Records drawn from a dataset

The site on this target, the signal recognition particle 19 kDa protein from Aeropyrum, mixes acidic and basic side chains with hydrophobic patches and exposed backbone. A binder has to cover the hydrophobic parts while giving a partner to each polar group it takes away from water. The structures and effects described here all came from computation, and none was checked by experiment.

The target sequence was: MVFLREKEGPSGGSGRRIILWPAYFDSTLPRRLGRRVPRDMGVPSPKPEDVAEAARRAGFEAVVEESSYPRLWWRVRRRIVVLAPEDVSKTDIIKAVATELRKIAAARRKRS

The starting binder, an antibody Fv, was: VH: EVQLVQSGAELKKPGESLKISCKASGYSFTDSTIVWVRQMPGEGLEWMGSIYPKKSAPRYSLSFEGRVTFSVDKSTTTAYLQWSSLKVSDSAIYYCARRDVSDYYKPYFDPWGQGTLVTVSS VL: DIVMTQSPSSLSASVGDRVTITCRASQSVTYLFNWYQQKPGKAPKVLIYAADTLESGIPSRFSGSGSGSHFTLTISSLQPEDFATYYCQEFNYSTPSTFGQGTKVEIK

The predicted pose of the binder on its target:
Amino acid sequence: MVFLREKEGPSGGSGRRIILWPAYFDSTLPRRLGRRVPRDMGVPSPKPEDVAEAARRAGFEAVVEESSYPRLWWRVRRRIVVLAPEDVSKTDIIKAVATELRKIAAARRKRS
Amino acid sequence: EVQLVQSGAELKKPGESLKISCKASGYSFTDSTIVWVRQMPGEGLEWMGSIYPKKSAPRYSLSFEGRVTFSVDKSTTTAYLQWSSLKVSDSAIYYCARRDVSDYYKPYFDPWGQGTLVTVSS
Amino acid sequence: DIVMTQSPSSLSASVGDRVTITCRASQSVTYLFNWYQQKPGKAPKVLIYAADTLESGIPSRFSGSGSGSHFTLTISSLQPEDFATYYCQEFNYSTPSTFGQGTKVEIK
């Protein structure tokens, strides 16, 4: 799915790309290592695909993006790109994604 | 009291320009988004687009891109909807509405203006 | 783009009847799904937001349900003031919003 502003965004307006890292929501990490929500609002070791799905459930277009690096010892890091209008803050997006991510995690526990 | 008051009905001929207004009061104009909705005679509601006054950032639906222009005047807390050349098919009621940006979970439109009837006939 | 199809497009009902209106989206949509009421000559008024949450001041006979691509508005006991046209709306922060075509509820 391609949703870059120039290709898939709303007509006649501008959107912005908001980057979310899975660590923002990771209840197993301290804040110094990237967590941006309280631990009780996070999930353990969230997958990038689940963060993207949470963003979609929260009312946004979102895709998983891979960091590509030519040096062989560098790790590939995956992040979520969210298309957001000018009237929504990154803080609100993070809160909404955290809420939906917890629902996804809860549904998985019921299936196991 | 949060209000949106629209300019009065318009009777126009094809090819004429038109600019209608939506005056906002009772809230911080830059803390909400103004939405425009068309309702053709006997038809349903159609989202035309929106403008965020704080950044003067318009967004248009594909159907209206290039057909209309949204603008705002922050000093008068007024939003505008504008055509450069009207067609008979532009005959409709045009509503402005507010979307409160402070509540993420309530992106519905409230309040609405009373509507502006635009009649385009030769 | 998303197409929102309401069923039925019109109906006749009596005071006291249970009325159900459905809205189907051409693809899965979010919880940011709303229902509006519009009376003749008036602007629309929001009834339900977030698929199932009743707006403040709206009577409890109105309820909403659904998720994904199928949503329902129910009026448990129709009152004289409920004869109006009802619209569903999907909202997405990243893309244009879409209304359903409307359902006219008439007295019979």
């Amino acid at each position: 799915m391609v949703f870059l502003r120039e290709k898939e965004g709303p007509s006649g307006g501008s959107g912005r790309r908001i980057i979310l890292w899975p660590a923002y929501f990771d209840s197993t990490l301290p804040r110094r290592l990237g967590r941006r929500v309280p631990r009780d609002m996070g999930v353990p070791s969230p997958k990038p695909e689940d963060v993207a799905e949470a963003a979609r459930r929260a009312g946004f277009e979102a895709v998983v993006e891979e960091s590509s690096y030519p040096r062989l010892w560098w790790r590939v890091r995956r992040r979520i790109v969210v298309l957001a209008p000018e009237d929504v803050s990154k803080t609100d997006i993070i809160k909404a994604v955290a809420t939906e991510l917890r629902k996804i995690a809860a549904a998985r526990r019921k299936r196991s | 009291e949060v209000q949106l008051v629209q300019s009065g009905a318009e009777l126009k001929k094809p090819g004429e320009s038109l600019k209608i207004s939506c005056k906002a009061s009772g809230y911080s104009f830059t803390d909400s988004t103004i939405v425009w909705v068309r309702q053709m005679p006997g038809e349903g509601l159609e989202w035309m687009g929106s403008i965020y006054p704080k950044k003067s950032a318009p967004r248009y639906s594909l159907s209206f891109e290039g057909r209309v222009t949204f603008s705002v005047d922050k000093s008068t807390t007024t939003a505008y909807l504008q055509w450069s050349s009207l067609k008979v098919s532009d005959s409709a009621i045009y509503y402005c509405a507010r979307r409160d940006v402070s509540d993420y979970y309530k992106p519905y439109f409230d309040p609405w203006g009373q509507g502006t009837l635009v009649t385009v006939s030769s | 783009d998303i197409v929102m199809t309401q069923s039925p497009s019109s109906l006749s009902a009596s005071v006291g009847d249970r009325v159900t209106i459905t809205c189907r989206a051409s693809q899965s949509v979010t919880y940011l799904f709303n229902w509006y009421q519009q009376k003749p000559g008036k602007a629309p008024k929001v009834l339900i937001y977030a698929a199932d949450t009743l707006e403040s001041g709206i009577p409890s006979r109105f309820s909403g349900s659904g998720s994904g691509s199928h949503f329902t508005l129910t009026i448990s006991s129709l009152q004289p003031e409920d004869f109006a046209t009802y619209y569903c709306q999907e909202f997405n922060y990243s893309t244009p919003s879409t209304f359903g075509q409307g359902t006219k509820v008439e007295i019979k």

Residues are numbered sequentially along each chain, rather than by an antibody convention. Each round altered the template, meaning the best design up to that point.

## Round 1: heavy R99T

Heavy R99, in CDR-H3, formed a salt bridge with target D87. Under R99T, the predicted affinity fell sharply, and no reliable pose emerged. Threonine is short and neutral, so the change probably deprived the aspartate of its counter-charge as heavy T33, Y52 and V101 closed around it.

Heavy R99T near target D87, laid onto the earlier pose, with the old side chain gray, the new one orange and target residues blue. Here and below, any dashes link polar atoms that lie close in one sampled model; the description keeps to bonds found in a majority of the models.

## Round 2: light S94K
--
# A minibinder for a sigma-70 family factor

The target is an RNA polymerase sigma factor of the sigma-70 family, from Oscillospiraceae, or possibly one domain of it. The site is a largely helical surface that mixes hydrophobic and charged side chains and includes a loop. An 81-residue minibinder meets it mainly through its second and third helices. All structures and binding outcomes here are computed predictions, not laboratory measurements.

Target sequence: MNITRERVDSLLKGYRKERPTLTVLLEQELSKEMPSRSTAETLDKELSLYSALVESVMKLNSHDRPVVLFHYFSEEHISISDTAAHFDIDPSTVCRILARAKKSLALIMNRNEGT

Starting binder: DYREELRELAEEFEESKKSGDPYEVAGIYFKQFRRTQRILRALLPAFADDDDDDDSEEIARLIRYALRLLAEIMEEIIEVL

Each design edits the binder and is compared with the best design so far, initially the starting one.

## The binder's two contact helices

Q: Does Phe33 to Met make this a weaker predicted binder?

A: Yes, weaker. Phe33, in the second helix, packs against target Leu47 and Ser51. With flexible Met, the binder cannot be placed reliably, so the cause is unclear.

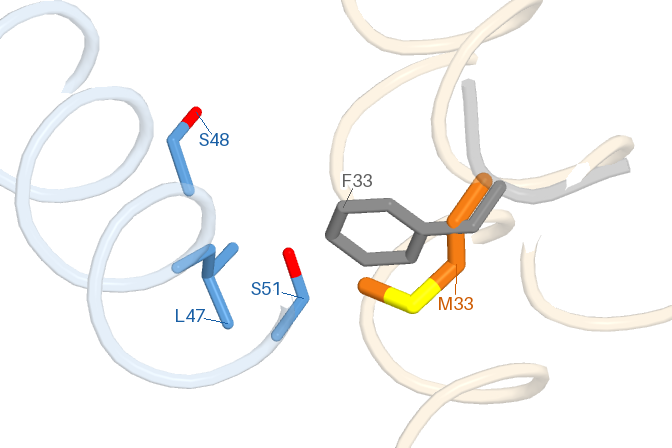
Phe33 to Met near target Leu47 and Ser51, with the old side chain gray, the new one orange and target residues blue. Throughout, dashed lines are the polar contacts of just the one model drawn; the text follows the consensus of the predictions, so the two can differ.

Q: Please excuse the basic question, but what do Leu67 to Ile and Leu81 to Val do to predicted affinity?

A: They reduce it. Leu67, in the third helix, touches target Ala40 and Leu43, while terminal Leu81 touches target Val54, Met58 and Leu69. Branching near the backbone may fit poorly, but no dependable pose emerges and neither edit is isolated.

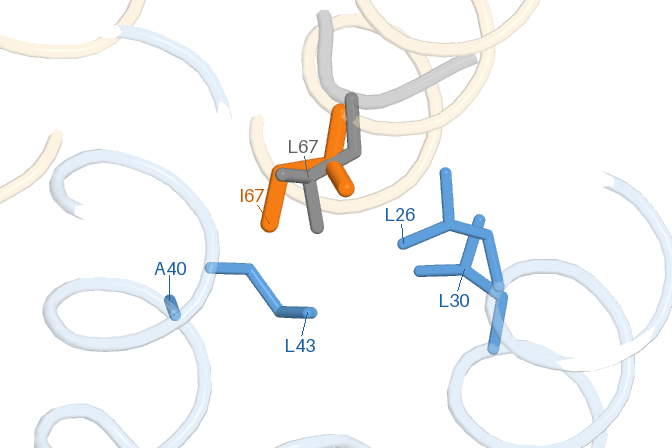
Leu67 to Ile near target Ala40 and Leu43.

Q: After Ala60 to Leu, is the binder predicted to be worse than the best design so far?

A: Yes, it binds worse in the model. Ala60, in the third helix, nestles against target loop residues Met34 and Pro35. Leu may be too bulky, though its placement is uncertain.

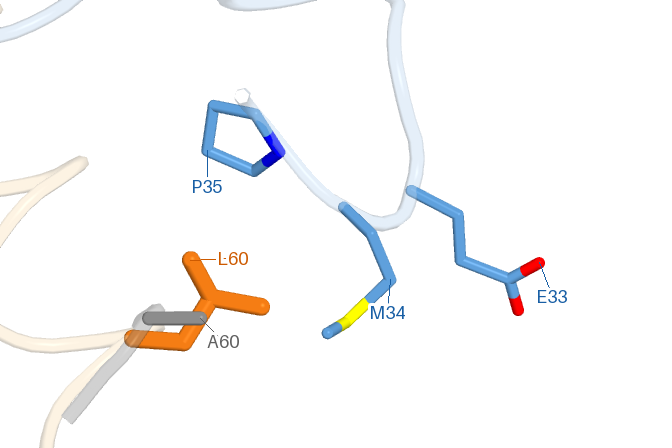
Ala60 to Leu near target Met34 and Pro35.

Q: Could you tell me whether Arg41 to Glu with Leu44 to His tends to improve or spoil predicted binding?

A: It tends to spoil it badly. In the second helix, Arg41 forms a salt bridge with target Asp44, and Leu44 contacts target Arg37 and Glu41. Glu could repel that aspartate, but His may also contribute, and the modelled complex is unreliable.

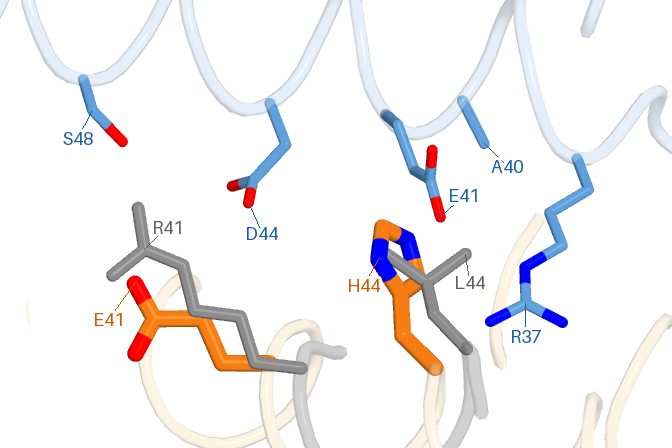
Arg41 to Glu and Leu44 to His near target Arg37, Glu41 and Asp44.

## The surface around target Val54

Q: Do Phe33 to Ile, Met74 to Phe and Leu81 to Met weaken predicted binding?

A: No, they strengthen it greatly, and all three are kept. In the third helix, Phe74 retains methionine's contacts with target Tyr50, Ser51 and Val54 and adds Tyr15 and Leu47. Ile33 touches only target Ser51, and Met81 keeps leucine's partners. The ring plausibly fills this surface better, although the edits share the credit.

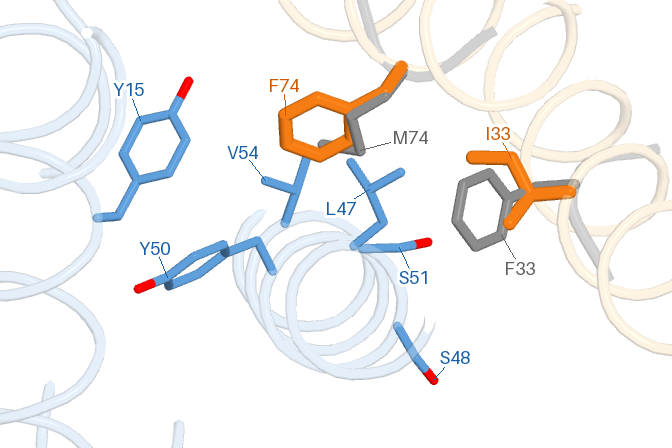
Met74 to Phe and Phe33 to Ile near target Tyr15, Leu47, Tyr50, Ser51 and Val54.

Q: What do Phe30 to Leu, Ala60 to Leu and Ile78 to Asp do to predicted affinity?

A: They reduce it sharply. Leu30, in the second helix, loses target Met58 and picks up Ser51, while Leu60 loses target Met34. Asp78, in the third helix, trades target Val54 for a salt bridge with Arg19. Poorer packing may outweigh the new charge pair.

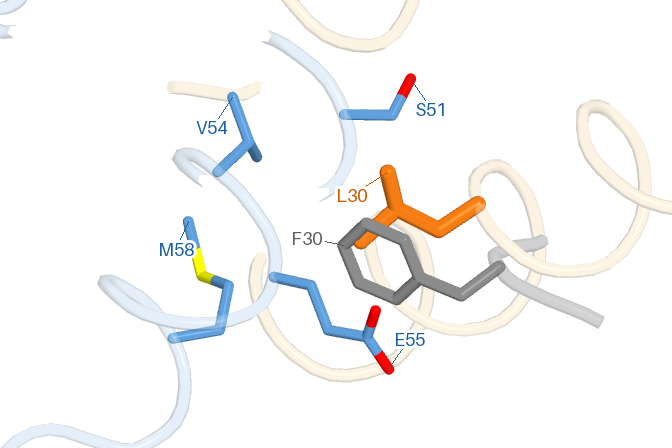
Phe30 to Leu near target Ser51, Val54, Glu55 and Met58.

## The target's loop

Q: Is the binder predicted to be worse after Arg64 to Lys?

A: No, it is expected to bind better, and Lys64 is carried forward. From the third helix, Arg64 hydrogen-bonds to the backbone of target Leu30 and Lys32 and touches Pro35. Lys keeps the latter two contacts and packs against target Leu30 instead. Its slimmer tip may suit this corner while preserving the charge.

* Problem statement:
With the pictures omitted, print the lines above exactly, beginning at the line with "## The binder's two contact helices" and going on through the line with "Q: What do Phe30".

* Reply to the task:
## The binder's two contact helices

Q: Does Phe33 to Met make this a weaker predicted binder?

A: Yes, weaker. Phe33, in the second helix, packs against target Leu47 and Ser51. With flexible Met, the binder cannot be placed reliably, so the cause is unclear.

Phe33 to Met near target Leu47 and Ser51, with the old side chain gray, the new one orange and target residues blue. Throughout, dashed lines are the polar contacts of just the one model drawn; the text follows the consensus of the predictions, so the two can differ.

Q: Please excuse the basic question, but what do Leu67 to Ile and Leu81 to Val do to predicted affinity?

A: They reduce it. Leu67, in the third helix, touches target Ala40 and Leu43, while terminal Leu81 touches target Val54, Met58 and Leu69. Branching near the backbone may fit poorly, but no dependable pose emerges and neither edit is isolated.

Leu67 to Ile near target Ala40 and Leu43.

Q: After Ala60 to Leu, is the binder predicted to be worse than the best design so far?

A: Yes, it binds worse in the model. Ala60, in the third helix, nestles against target loop residues Met34 and Pro35. Leu may be too bulky, though its placement is uncertain.

Ala60 to Leu near target Met34 and Pro35.

Q: Could you tell me whether Arg41 to Glu with Leu44 to His tends to improve or spoil predicted binding?

A: It tends to spoil it badly. In the second helix, Arg41 forms a salt bridge with target Asp44, and Leu44 contacts target Arg37 and Glu41. Glu could repel that aspartate, but His may also contribute, and the modelled complex is unreliable.

Arg41 to Glu and Leu44 to His near target Arg37, Glu41 and Asp44.

## The surface around target Val54

Q: Do Phe33 to Ile, Met74 to Phe and Leu81 to Met weaken predicted binding?

A: No, they strengthen it greatly, and all three are kept. In the third helix, Phe74 retains methionine's contacts with target Tyr50, Ser51 and Val54 and adds Tyr15 and Leu47. Ile33 touches only target Ser51, and Met81 keeps leucine's partners. The ring plausibly fills this surface better, although the edits share the credit.

Met74 to Phe and Phe33 to Ile near target Tyr15, Leu47, Tyr50, Ser51 and Val54.

Q: What do Phe30 to Leu, Ala60 to Leu and Ile78 to Asp do to predicted affinity?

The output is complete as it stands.